A recent article points to the use of CRCP (Calcitonin gene-related peptide) antagonists to treat migraines. Levels of CGRP rise during migraine and experimentally injecting IV CRCP can provoke migraine. Two CGRP antagonists are being tested inthe study from Acta Neurol Belg. 2009 Dec;109(4):252-61.
CGRP is produced by the trigeminovascular system. Many patients who undergo treatment with a diagnostic neuromuscular orthotic frequently see migraines decreased and/or eliminated. A future area of study would be does Neuromuscular Dentistry work by decreasing CGRP release from the trigeminal nerve. I consider most problems to be input/output errors of the trigeminal nervous system. Do noxious inputs from the teeth, jaw muscles, jaw joints, and periodontal ligament cause surges in CRGP in susceptible individuals causing migraine.
PubMed abstract
Acta Neurol Belg. 2009 Dec;109(4):252-61.

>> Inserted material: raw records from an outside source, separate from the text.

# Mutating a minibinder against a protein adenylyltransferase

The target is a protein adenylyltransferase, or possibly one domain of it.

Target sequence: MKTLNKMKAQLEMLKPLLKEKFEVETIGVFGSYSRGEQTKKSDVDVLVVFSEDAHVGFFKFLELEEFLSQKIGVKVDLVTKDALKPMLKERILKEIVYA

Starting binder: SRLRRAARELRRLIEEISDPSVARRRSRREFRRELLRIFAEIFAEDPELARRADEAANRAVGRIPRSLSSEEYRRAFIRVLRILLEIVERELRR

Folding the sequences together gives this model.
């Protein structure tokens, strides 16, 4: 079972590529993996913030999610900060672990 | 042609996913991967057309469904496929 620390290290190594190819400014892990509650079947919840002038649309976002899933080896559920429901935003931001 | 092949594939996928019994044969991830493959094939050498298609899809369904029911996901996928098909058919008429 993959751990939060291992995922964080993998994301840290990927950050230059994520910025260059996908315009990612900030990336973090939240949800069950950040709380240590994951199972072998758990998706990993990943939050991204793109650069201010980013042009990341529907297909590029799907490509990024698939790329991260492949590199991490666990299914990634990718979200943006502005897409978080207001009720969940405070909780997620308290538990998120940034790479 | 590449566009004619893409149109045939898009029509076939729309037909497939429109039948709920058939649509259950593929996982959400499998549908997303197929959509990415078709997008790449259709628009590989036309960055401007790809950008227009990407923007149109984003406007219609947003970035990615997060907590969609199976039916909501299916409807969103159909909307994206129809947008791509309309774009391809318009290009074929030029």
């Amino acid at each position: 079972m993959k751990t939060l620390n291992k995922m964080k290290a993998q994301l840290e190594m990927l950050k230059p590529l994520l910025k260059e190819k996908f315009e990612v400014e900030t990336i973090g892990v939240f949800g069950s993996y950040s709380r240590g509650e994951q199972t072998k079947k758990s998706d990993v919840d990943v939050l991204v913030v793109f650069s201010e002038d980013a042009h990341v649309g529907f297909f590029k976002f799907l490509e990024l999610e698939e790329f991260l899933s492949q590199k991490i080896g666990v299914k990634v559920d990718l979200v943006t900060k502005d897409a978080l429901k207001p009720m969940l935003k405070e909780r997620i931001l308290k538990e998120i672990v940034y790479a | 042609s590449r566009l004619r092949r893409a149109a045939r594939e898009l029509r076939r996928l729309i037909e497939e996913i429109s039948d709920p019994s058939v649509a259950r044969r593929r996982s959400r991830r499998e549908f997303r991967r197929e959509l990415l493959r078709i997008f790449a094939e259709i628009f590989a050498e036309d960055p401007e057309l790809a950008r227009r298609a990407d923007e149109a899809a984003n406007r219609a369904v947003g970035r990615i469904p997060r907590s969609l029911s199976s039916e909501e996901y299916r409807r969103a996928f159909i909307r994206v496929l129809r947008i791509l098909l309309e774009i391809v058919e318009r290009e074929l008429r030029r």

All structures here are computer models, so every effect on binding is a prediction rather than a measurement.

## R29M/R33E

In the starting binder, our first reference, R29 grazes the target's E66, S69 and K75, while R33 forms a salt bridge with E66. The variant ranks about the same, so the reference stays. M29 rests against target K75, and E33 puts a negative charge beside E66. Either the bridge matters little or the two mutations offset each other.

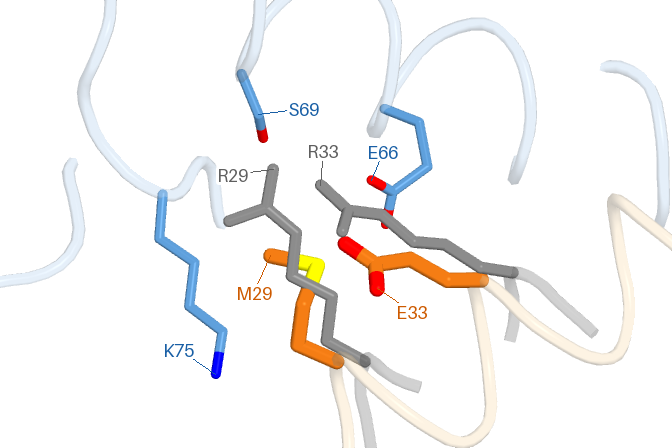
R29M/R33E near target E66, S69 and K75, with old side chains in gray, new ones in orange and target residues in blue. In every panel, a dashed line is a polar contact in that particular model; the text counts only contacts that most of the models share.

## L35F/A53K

CGRP antagonists: hope for a new era in acute migraine treatment.
Schelstraete C, Paemeleire K.
Department of Neurology, Ghent University Hospital, Ghent, Belgium.
Calcitonin gene-related peptide (CGRP) has a widespread distribution throughout the trigeminovascular system and other brain areas involved in migraine pathogenesis. Serum levels of CGRP are elevated during the migraine attack and return to normal with alleviation of pain. Intravenous injection of CGRP in migraineurs results in delayed headache similar to migraine. Since CGRP receptor antagonists lack direct vasoconstrictor activity, this therapeutic approach may offer advantages over the current mainstay of specific acute migraine treatment with 5-HT1B/1D receptor agonists (triptans), contra-indicated in patients with underlying cardiovascular disease. Intravenous BIBN4096BS (olcegepant) and oral MK-0974 (telcagepant), two CGRP-receptor antagonists, were safe and effective in the treatment of migraine attacks in Phase I and II trials. In a Phase III clinical trial, the efficacy of telcagepant 300 mg was comparable to that of zolmitriptan 5 mg. We intend to review the rationale for the use of CGRP-receptor antagonists, and to outline current developments and future perspectives.